### PROVIDED INFORMATION
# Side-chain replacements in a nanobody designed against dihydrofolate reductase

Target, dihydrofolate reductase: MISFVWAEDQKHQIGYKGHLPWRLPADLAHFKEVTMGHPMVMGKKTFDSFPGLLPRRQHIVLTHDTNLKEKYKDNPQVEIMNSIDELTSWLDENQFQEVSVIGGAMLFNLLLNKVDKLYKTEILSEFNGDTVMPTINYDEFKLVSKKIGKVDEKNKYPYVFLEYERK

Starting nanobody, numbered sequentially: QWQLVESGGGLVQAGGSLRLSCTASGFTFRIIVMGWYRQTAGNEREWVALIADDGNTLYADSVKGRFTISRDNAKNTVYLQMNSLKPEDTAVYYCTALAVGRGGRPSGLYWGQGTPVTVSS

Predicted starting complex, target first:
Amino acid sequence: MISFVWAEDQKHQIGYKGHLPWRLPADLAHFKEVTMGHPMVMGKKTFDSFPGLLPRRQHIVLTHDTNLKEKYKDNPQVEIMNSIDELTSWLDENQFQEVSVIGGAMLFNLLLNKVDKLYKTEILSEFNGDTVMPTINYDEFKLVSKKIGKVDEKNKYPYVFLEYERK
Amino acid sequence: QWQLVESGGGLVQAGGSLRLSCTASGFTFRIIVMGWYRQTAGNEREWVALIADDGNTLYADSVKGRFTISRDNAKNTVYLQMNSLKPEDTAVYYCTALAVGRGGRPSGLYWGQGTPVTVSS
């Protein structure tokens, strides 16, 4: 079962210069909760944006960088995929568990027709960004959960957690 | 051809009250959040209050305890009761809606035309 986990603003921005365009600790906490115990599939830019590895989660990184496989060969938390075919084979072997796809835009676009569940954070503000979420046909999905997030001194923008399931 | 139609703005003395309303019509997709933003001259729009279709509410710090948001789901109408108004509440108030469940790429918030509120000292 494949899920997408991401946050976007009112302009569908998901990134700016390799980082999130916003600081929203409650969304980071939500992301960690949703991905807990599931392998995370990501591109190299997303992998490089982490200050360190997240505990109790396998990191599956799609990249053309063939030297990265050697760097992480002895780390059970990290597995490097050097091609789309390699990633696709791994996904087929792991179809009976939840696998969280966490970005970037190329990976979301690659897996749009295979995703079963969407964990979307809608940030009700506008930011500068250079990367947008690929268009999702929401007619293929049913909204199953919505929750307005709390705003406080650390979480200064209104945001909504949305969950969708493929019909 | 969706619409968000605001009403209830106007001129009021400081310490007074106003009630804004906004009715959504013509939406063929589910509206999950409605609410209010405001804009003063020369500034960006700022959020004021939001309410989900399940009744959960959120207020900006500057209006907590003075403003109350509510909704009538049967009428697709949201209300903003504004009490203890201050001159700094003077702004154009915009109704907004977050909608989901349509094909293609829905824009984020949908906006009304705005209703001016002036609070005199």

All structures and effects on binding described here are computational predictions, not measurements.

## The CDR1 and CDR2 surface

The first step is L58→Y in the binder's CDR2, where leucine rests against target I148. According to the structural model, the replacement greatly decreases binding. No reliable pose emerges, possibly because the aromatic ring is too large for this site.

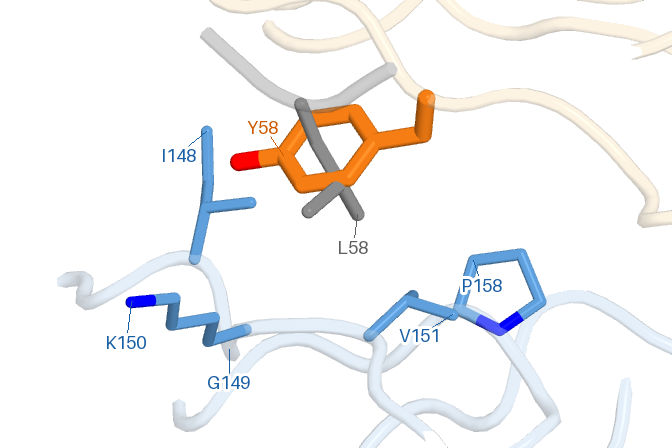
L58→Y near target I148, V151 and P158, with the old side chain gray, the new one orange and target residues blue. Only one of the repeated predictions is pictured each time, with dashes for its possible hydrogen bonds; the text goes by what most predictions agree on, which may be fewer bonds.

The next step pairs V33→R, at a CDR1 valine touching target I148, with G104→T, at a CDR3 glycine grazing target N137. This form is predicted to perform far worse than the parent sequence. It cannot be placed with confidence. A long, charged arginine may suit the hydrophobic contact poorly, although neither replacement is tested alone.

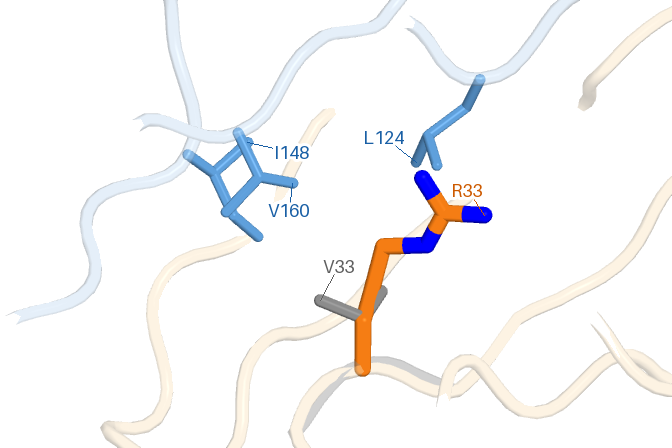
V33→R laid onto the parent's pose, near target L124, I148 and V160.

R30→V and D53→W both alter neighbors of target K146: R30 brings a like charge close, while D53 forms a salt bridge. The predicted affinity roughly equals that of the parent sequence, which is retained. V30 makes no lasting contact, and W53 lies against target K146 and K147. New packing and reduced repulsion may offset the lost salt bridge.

### TASK BRIEF
Give the number of lines in the listing that contain the string "sequence". Write nothing else.

### EXERCISE OUTPUT
4